** What needs to be done **
Your answer is one number, how many lines in the entries include "better".

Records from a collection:
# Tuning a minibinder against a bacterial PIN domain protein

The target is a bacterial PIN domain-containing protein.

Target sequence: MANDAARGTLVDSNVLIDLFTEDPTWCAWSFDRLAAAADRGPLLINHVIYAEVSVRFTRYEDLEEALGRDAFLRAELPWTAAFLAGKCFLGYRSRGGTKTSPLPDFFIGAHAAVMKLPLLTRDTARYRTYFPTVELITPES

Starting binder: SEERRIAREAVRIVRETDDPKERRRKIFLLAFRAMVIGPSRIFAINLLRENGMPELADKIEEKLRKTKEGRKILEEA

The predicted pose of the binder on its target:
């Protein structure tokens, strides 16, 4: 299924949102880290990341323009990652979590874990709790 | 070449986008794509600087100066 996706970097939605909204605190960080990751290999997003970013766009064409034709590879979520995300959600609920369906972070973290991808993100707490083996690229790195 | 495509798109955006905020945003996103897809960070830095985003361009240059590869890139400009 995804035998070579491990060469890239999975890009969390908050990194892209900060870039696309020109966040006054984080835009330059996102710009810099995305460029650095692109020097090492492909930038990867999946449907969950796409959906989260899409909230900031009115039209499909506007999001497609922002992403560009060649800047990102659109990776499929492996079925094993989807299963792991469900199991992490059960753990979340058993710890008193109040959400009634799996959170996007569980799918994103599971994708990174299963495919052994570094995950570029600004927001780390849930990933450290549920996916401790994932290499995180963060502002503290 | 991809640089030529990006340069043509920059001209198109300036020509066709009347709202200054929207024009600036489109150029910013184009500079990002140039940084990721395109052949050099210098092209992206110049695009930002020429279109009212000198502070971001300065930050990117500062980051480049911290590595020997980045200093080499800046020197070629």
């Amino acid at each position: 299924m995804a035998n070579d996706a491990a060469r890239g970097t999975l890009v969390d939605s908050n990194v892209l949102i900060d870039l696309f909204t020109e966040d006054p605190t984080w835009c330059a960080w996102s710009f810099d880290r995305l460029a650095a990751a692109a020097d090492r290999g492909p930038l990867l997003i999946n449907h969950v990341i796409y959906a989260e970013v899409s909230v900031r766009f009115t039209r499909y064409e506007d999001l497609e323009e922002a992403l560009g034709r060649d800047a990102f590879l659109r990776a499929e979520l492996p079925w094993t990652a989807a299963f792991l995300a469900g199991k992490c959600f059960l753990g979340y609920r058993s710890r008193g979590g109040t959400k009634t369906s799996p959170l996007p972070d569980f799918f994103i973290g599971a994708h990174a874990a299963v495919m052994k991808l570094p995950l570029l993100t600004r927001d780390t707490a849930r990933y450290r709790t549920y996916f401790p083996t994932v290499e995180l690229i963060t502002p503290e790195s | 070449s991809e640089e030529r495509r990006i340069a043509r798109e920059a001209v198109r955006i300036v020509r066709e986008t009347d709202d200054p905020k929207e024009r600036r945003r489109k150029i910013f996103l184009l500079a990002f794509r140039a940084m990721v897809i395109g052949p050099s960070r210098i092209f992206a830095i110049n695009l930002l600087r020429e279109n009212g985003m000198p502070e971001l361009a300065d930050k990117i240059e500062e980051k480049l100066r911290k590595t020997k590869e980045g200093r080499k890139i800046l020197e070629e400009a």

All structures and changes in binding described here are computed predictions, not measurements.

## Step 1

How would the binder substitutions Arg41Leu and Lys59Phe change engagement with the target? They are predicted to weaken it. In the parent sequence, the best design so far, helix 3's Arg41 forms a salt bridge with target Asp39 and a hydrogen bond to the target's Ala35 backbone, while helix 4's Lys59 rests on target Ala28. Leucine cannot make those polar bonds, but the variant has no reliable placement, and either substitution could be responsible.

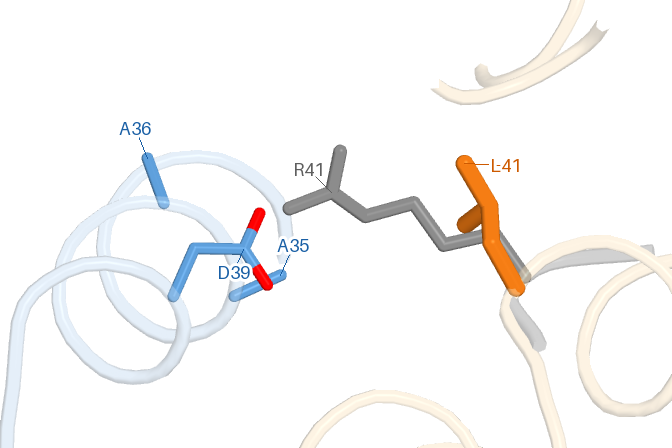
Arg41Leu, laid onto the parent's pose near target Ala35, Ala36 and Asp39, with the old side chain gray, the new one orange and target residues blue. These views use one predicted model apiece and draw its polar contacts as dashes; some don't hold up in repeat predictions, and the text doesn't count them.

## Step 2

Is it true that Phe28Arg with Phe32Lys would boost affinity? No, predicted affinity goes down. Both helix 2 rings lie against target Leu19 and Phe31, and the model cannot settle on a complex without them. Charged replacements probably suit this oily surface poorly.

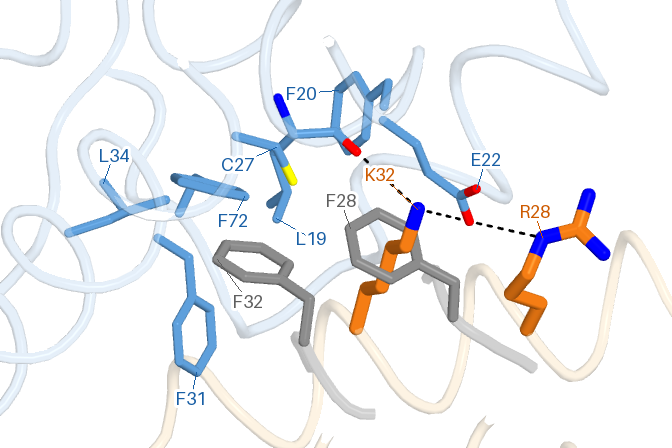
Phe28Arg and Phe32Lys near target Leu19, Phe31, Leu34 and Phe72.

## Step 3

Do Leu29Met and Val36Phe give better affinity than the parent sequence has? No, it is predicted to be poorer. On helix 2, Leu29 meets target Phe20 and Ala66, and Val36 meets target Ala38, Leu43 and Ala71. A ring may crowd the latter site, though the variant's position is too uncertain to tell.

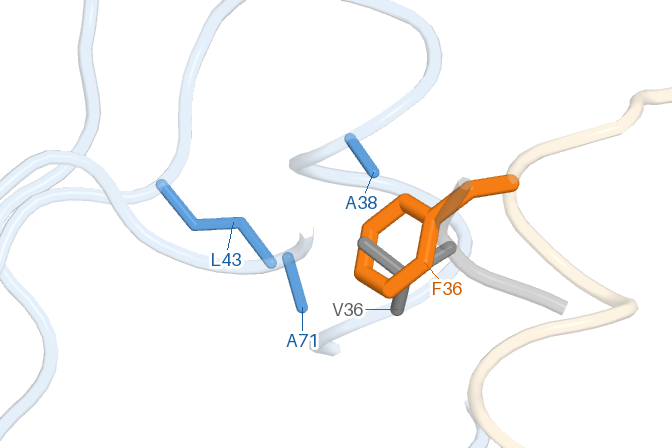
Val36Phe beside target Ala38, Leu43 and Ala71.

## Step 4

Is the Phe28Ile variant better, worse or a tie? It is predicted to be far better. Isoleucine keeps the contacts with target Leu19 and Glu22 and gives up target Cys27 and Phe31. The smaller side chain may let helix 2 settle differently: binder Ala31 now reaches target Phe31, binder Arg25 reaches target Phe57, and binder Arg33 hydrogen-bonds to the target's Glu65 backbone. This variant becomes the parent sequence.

** Solution to the exercise **
2